THE INPUT:
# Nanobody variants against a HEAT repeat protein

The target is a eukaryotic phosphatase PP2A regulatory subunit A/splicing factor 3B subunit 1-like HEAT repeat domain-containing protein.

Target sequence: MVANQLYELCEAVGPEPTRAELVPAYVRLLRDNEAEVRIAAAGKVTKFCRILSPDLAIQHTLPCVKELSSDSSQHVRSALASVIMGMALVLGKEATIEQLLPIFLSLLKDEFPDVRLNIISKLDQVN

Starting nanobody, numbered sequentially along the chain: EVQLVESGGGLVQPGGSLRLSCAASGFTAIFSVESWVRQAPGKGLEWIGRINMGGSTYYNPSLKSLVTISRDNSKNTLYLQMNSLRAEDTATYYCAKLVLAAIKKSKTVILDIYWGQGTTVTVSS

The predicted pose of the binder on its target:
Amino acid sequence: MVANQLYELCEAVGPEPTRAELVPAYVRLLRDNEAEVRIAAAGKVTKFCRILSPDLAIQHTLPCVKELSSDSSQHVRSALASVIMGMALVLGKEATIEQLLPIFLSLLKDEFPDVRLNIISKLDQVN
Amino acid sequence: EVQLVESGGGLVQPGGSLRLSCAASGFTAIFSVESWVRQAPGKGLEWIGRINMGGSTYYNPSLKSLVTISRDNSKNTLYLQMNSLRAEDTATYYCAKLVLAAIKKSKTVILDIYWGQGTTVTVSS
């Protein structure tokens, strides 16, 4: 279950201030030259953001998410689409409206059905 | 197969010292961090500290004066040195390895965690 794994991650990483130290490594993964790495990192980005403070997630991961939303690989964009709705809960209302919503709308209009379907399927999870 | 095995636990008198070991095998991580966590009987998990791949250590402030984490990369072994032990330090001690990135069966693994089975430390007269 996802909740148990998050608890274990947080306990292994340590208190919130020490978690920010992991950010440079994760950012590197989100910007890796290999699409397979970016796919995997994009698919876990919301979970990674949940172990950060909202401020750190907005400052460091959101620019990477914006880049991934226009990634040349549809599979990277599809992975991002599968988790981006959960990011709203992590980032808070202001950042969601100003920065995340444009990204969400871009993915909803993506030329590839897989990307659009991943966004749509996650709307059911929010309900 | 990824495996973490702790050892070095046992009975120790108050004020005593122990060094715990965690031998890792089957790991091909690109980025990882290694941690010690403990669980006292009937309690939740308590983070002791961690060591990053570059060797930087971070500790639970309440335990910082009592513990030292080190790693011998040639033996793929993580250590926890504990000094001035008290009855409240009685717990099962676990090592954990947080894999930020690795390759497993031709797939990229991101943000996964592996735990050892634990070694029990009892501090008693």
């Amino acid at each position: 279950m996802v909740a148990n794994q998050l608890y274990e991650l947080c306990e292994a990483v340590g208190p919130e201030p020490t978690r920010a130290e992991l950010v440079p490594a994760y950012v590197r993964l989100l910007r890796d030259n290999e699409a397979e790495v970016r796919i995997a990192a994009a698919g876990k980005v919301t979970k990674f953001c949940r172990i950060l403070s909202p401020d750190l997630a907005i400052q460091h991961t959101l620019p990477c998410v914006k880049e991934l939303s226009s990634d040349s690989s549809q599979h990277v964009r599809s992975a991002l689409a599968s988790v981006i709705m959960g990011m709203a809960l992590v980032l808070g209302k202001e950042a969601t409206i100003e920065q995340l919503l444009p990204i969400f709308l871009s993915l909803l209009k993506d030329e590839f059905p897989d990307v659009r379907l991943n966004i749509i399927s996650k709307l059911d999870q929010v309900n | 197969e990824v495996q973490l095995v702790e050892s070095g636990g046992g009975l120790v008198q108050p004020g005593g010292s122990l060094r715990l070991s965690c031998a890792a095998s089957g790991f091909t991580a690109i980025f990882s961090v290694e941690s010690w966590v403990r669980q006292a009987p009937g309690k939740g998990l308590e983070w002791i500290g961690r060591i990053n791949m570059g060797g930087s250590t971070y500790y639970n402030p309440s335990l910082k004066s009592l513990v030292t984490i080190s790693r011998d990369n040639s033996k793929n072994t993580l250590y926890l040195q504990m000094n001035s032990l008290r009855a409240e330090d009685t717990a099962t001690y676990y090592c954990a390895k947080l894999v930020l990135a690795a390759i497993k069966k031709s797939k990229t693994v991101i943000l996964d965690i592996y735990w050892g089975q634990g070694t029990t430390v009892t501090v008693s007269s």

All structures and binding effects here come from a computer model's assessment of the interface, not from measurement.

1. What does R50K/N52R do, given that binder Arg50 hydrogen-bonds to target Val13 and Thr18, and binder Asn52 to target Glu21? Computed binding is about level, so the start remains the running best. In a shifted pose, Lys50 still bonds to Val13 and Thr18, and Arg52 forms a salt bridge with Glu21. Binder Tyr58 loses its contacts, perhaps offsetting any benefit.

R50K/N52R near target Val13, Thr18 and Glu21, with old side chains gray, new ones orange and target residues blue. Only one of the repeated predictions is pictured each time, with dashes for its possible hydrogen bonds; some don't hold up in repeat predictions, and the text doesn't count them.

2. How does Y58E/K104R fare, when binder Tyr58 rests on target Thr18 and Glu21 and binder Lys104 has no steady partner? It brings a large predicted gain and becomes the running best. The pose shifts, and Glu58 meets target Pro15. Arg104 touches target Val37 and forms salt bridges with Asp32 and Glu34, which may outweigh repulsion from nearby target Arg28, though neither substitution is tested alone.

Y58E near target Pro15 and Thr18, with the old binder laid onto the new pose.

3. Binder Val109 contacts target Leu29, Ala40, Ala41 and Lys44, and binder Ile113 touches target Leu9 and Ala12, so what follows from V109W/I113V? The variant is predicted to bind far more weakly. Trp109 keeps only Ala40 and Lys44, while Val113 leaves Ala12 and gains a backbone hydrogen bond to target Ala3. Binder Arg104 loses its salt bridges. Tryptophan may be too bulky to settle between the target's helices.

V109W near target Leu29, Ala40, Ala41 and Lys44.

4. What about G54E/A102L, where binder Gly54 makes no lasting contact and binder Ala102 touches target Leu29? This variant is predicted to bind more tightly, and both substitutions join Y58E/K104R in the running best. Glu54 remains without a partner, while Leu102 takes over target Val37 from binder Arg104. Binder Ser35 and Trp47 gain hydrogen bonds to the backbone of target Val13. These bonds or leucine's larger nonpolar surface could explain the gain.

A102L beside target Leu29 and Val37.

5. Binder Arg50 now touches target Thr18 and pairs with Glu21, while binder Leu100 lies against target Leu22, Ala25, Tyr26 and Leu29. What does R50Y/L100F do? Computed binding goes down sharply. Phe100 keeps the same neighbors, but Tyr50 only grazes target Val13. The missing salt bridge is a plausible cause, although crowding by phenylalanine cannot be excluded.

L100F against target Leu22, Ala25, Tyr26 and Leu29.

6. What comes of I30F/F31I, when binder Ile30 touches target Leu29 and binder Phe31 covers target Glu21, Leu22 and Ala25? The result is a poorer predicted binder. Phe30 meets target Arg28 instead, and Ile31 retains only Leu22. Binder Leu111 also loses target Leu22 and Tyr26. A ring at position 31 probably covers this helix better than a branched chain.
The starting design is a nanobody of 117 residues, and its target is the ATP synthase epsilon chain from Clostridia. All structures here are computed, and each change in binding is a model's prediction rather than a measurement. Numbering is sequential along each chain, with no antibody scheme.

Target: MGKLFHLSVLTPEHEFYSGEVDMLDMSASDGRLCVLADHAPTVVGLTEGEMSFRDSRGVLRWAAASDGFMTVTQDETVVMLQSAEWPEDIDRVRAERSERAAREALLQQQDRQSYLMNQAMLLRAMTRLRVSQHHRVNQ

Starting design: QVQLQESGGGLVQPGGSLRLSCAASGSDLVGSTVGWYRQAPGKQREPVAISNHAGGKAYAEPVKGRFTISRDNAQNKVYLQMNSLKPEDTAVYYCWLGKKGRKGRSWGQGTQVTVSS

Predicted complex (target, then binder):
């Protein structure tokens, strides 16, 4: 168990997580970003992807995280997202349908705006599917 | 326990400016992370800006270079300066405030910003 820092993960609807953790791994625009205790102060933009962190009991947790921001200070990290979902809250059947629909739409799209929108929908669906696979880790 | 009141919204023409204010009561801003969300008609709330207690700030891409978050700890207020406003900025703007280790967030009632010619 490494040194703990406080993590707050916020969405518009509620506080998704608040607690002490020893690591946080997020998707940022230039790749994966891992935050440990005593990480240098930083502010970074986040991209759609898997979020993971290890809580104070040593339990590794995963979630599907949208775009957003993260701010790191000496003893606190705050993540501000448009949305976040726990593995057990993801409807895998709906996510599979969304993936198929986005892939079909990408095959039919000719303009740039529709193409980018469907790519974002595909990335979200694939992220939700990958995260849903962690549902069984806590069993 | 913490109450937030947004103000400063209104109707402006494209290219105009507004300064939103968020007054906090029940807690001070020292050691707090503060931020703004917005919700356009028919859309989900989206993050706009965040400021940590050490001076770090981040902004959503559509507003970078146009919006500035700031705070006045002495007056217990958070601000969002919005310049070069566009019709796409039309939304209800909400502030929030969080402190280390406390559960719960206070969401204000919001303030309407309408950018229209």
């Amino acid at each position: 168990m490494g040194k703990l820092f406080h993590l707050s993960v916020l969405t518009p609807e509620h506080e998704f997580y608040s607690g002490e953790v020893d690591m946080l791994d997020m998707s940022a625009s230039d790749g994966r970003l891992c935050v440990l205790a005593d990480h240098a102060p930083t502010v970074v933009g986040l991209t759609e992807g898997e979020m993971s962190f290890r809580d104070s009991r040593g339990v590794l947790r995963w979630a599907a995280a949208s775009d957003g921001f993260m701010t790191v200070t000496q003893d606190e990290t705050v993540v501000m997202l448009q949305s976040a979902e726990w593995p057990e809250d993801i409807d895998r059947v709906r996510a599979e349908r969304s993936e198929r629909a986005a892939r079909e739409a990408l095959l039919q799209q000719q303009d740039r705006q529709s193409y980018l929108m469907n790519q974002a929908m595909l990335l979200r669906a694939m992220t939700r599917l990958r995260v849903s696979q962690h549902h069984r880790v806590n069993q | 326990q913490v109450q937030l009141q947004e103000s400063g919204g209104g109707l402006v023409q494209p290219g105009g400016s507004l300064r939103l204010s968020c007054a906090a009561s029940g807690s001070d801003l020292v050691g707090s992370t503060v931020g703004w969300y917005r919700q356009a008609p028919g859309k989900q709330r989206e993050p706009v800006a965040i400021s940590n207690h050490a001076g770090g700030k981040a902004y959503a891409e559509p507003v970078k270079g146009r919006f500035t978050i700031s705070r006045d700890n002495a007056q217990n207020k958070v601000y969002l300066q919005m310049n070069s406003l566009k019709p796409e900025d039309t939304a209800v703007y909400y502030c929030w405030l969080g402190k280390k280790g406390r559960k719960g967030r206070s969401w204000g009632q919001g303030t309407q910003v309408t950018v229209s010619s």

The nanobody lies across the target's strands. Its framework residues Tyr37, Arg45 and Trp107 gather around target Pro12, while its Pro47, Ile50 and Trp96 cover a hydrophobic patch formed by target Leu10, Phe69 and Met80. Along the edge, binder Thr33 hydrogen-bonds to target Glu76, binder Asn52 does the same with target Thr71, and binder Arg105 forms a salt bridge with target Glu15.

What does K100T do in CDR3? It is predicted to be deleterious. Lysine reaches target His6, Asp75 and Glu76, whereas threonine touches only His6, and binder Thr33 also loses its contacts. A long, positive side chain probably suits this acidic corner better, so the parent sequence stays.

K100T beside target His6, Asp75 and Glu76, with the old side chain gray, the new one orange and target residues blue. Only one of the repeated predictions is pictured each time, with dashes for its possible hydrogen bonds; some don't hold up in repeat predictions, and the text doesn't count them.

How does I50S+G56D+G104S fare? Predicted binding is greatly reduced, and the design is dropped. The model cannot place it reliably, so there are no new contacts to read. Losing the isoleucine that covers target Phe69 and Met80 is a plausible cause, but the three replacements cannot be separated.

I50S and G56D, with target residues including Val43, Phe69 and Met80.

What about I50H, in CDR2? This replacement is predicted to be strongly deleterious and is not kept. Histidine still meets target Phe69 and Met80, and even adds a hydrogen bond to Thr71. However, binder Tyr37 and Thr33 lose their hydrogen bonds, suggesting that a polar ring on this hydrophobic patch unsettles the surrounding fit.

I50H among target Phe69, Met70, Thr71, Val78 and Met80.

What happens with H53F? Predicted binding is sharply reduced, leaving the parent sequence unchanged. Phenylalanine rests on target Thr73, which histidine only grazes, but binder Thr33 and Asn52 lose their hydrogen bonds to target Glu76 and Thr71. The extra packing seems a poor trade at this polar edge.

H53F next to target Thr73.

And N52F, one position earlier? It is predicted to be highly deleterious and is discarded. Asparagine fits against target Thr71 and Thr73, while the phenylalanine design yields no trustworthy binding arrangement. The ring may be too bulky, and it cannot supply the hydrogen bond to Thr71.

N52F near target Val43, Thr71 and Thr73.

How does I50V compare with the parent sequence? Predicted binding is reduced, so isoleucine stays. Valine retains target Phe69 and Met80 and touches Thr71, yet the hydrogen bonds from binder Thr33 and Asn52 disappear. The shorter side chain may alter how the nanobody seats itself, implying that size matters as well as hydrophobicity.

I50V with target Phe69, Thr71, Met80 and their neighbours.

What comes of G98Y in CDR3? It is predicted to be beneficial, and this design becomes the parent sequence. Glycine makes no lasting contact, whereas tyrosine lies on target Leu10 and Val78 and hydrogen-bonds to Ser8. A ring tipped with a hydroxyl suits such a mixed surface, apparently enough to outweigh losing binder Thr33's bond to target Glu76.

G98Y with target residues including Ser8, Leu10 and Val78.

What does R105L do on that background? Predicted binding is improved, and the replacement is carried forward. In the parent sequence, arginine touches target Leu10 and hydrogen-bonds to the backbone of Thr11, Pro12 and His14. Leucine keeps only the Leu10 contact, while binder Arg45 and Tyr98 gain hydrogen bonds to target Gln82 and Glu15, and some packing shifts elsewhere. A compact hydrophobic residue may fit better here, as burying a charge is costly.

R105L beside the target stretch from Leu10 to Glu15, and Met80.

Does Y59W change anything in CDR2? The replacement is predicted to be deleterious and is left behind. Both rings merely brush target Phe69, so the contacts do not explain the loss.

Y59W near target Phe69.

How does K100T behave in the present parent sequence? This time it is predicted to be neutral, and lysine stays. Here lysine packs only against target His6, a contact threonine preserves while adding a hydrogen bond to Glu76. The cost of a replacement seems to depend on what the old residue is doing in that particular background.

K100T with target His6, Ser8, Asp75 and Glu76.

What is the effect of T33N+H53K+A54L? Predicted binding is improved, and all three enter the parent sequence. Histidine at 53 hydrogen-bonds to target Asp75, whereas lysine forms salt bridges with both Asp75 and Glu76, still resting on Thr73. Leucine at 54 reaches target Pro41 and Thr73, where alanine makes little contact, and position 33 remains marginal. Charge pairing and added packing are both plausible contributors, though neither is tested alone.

WHAT IS NEEDED:
Look through the data above and return exactly the lines from the one that contains "What comes of G98Y" to the one that contains "What does R105L", inclusive, with nothing else.

REPLY:
What comes of G98Y in CDR3? It is predicted to be beneficial, and this design becomes the parent sequence. Glycine makes no lasting contact, whereas tyrosine lies on target Leu10 and Val78 and hydrogen-bonds to Ser8. A ring tipped with a hydroxyl suits such a mixed surface, apparently enough to outweigh losing binder Thr33's bond to target Glu76.

G98Y with target residues including Ser8, Leu10 and Val78.

What does R105L do on that background? Predicted binding is improved, and the replacement is carried forward. In the parent sequence, arginine touches target Leu10 and hydrogen-bonds to the backbone of Thr11, Pro12 and His14. Leucine keeps only the Leu10 contact, while binder Arg45 and Tyr98 gain hydrogen bonds to target Gln82 and Glu15, and some packing shifts elsewhere. A compact hydrophobic residue may fit better here, as burying a charge is costly.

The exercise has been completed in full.